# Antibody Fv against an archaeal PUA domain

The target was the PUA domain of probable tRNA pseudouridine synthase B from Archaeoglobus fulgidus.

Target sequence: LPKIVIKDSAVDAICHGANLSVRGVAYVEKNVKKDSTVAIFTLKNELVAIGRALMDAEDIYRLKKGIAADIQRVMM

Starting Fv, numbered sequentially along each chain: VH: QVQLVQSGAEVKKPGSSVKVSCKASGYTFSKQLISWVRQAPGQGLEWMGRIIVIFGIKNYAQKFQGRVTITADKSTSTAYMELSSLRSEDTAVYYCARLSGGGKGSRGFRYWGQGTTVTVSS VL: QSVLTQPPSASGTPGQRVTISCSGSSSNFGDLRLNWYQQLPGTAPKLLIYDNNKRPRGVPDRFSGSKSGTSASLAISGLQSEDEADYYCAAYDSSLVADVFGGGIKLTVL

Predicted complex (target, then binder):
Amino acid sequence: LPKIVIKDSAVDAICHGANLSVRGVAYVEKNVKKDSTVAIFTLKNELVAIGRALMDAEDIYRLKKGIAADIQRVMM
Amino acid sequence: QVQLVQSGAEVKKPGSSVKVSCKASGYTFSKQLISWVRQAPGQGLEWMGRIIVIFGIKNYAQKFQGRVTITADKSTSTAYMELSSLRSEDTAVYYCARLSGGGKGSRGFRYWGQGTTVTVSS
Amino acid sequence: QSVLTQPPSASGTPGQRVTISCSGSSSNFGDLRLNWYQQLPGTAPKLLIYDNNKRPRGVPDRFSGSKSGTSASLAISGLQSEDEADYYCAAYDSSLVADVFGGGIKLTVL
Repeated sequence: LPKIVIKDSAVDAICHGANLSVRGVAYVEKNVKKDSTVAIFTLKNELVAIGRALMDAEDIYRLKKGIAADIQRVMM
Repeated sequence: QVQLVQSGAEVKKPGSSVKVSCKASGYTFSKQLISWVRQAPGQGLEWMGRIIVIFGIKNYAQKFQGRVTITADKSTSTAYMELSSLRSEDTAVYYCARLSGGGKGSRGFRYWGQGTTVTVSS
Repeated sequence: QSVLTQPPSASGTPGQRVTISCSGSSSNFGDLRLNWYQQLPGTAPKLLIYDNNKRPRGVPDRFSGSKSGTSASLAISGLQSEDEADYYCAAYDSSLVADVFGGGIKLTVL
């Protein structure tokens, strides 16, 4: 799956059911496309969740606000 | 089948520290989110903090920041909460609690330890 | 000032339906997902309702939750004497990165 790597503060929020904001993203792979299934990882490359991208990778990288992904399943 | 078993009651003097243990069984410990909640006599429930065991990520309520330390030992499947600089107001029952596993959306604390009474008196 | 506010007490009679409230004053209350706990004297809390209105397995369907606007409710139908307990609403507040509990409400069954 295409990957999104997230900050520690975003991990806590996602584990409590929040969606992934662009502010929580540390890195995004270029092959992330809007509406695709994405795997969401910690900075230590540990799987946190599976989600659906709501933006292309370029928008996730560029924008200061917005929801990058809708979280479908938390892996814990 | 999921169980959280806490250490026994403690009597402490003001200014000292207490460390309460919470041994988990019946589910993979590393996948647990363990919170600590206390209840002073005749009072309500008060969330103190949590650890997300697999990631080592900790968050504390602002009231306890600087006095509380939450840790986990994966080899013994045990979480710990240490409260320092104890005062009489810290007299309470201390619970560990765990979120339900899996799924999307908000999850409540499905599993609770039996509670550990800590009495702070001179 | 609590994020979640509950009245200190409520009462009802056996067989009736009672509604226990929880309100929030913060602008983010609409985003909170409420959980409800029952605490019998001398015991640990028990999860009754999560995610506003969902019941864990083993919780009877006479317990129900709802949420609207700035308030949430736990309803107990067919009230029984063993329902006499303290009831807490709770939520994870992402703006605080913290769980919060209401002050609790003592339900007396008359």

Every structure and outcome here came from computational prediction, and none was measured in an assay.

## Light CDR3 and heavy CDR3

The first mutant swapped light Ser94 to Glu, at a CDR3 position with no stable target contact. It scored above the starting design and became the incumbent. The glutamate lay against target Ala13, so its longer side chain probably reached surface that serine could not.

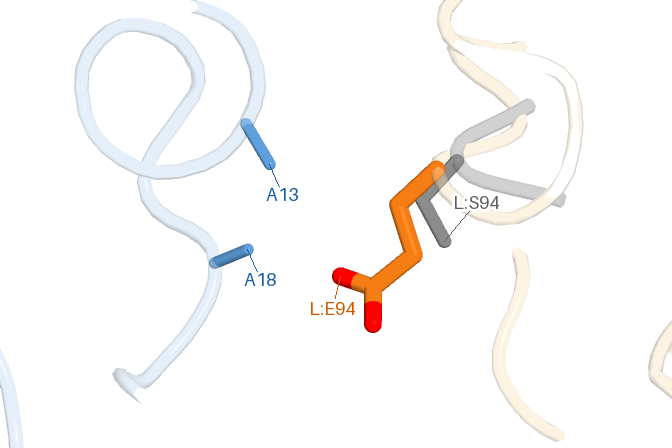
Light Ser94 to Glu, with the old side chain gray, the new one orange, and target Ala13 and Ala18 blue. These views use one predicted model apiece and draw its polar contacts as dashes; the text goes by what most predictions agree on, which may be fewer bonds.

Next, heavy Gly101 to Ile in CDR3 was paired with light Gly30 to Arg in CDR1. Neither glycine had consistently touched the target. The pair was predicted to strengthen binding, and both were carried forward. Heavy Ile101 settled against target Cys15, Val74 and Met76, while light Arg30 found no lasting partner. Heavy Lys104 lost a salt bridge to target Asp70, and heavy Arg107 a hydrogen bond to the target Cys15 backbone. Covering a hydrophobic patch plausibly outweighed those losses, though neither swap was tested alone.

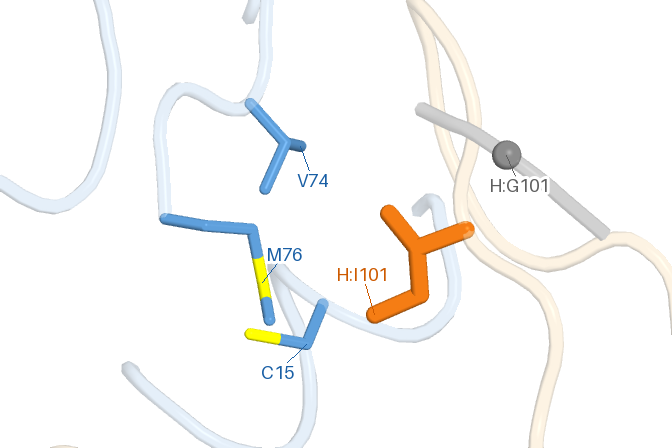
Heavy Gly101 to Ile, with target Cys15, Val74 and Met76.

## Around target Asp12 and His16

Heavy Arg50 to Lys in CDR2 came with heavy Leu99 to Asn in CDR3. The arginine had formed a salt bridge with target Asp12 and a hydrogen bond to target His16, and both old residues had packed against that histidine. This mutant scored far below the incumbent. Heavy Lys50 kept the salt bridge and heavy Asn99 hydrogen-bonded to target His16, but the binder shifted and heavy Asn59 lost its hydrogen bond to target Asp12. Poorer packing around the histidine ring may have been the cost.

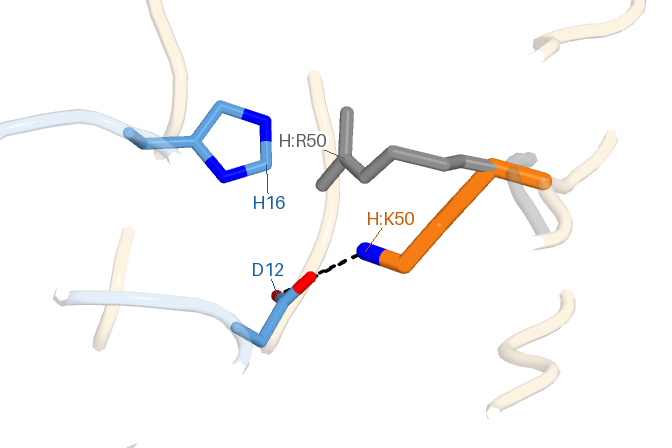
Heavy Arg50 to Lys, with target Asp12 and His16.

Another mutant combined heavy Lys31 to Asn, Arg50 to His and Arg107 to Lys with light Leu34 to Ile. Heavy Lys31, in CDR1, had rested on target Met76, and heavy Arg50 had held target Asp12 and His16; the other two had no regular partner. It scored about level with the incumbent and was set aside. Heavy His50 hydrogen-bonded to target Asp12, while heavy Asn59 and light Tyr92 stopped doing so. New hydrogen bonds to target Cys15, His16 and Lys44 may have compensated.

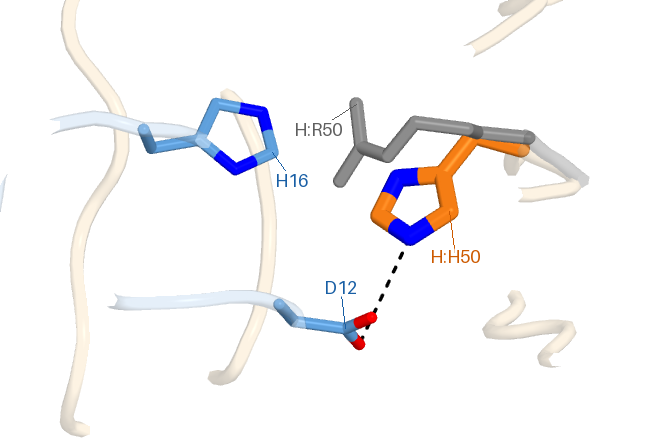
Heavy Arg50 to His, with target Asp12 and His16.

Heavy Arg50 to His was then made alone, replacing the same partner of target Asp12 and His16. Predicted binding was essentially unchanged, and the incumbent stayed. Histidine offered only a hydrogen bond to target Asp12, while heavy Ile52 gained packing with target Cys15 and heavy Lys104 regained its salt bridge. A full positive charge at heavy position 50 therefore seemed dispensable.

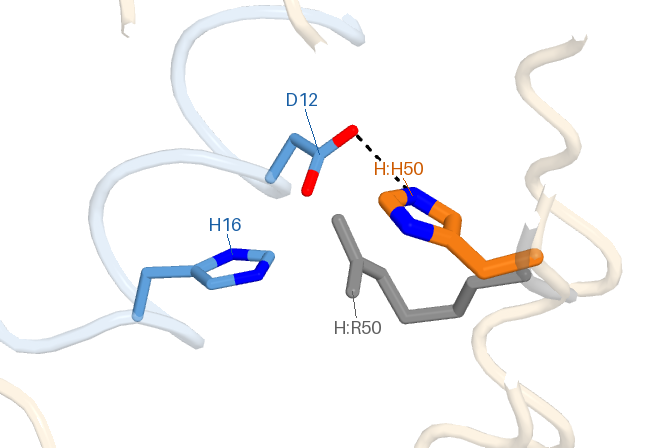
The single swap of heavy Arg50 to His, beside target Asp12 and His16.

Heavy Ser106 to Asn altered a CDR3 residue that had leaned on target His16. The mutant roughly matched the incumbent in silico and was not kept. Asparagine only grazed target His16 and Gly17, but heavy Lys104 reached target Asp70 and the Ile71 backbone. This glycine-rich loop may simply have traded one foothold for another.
____________________
◆ YOUR GOAL: Everything in the entries above should be printed again exactly, apart from the pictures.

◆ ANSWER TO THIS PROBLEM:
# Antibody Fv against an archaeal PUA domain

The target was the PUA domain of probable tRNA pseudouridine synthase B from Archaeoglobus fulgidus.

Target sequence: LPKIVIKDSAVDAICHGANLSVRGVAYVEKNVKKDSTVAIFTLKNELVAIGRALMDAEDIYRLKKGIAADIQRVMM

Starting Fv, numbered sequentially along each chain: VH: QVQLVQSGAEVKKPGSSVKVSCKASGYTFSKQLISWVRQAPGQGLEWMGRIIVIFGIKNYAQKFQGRVTITADKSTSTAYMELSSLRSEDTAVYYCARLSGGGKGSRGFRYWGQGTTVTVSS VL: QSVLTQPPSASGTPGQRVTISCSGSSSNFGDLRLNWYQQLPGTAPKLLIYDNNKRPRGVPDRFSGSKSGTSASLAISGLQSEDEADYYCAAYDSSLVADVFGGGIKLTVL

Predicted complex (target, then binder):
Amino acid sequence: LPKIVIKDSAVDAICHGANLSVRGVAYVEKNVKKDSTVAIFTLKNELVAIGRALMDAEDIYRLKKGIAADIQRVMM
Amino acid sequence: QVQLVQSGAEVKKPGSSVKVSCKASGYTFSKQLISWVRQAPGQGLEWMGRIIVIFGIKNYAQKFQGRVTITADKSTSTAYMELSSLRSEDTAVYYCARLSGGGKGSRGFRYWGQGTTVTVSS
Amino acid sequence: QSVLTQPPSASGTPGQRVTISCSGSSSNFGDLRLNWYQQLPGTAPKLLIYDNNKRPRGVPDRFSGSKSGTSASLAISGLQSEDEADYYCAAYDSSLVADVFGGGIKLTVL
Repeated sequence: LPKIVIKDSAVDAICHGANLSVRGVAYVEKNVKKDSTVAIFTLKNELVAIGRALMDAEDIYRLKKGIAADIQRVMM
Repeated sequence: QVQLVQSGAEVKKPGSSVKVSCKASGYTFSKQLISWVRQAPGQGLEWMGRIIVIFGIKNYAQKFQGRVTITADKSTSTAYMELSSLRSEDTAVYYCARLSGGGKGSRGFRYWGQGTTVTVSS
Repeated sequence: QSVLTQPPSASGTPGQRVTISCSGSSSNFGDLRLNWYQQLPGTAPKLLIYDNNKRPRGVPDRFSGSKSGTSASLAISGLQSEDEADYYCAAYDSSLVADVFGGGIKLTVL
């Protein structure tokens, strides 16, 4: 799956059911496309969740606000 | 089948520290989110903090920041909460609690330890 | 000032339906997902309702939750004497990165 790597503060929020904001993203792979299934990882490359991208990778990288992904399943 | 078993009651003097243990069984410990909640006599429930065991990520309520330390030992499947600089107001029952596993959306604390009474008196 | 506010007490009679409230004053209350706990004297809390209105397995369907606007409710139908307990609403507040509990409400069954 295409990957999104997230900050520690975003991990806590996602584990409590929040969606992934662009502010929580540390890195995004270029092959992330809007509406695709994405795997969401910690900075230590540990799987946190599976989600659906709501933006292309370029928008996730560029924008200061917005929801990058809708979280479908938390892996814990 | 999921169980959280806490250490026994403690009597402490003001200014000292207490460390309460919470041994988990019946589910993979590393996948647990363990919170600590206390209840002073005749009072309500008060969330103190949590650890997300697999990631080592900790968050504390602002009231306890600087006095509380939450840790986990994966080899013994045990979480710990240490409260320092104890005062009489810290007299309470201390619970560990765990979120339900899996799924999307908000999850409540499905599993609770039996509670550990800590009495702070001179 | 609590994020979640509950009245200190409520009462009802056996067989009736009672509604226990929880309100929030913060602008983010609409985003909170409420959980409800029952605490019998001398015991640990028990999860009754999560995610506003969902019941864990083993919780009877006479317990129900709802949420609207700035308030949430736990309803107990067919009230029984063993329902006499303290009831807490709770939520994870992402703006605080913290769980919060209401002050609790003592339900007396008359």

Every structure and outcome here came from computational prediction, and none was measured in an assay.

## Light CDR3 and heavy CDR3

The first mutant swapped light Ser94 to Glu, at a CDR3 position with no stable target contact. It scored above the starting design and became the incumbent. The glutamate lay against target Ala13, so its longer side chain probably reached surface that serine could not.

Light Ser94 to Glu, with the old side chain gray, the new one orange, and target Ala13 and Ala18 blue. These views use one predicted model apiece and draw its polar contacts as dashes; the text goes by what most predictions agree on, which may be fewer bonds.

Next, heavy Gly101 to Ile in CDR3 was paired with light Gly30 to Arg in CDR1. Neither glycine had consistently touched the target. The pair was predicted to strengthen binding, and both were carried forward. Heavy Ile101 settled against target Cys15, Val74 and Met76, while light Arg30 found no lasting partner. Heavy Lys104 lost a salt bridge to target Asp70, and heavy Arg107 a hydrogen bond to the target Cys15 backbone. Covering a hydrophobic patch plausibly outweighed those losses, though neither swap was tested alone.

Heavy Gly101 to Ile, with target Cys15, Val74 and Met76.

## Around target Asp12 and His16

Heavy Arg50 to Lys in CDR2 came with heavy Leu99 to Asn in CDR3. The arginine had formed a salt bridge with target Asp12 and a hydrogen bond to target His16, and both old residues had packed against that histidine. This mutant scored far below the incumbent. Heavy Lys50 kept the salt bridge and heavy Asn99 hydrogen-bonded to target His16, but the binder shifted and heavy Asn59 lost its hydrogen bond to target Asp12. Poorer packing around the histidine ring may have been the cost.

Heavy Arg50 to Lys, with target Asp12 and His16.

Another mutant combined heavy Lys31 to Asn, Arg50 to His and Arg107 to Lys with light Leu34 to Ile. Heavy Lys31, in CDR1, had rested on target Met76, and heavy Arg50 had held target Asp12 and His16; the other two had no regular partner. It scored about level with the incumbent and was set aside. Heavy His50 hydrogen-bonded to target Asp12, while heavy Asn59 and light Tyr92 stopped doing so. New hydrogen bonds to target Cys15, His16 and Lys44 may have compensated.

Heavy Arg50 to His, with target Asp12 and His16.

Heavy Arg50 to His was then made alone, replacing the same partner of target Asp12 and His16. Predicted binding was essentially unchanged, and the incumbent stayed. Histidine offered only a hydrogen bond to target Asp12, while heavy Ile52 gained packing with target Cys15 and heavy Lys104 regained its salt bridge. A full positive charge at heavy position 50 therefore seemed dispensable.

The single swap of heavy Arg50 to His, beside target Asp12 and His16.

Heavy Ser106 to Asn altered a CDR3 residue that had leaned on target His16. The mutant roughly matched the incumbent in silico and was not kept. Asparagine only grazed target His16 and Gly17, but heavy Lys104 reached target Asp70 and the Ile71 backbone. This glycine-rich loop may simply have traded one foothold for another.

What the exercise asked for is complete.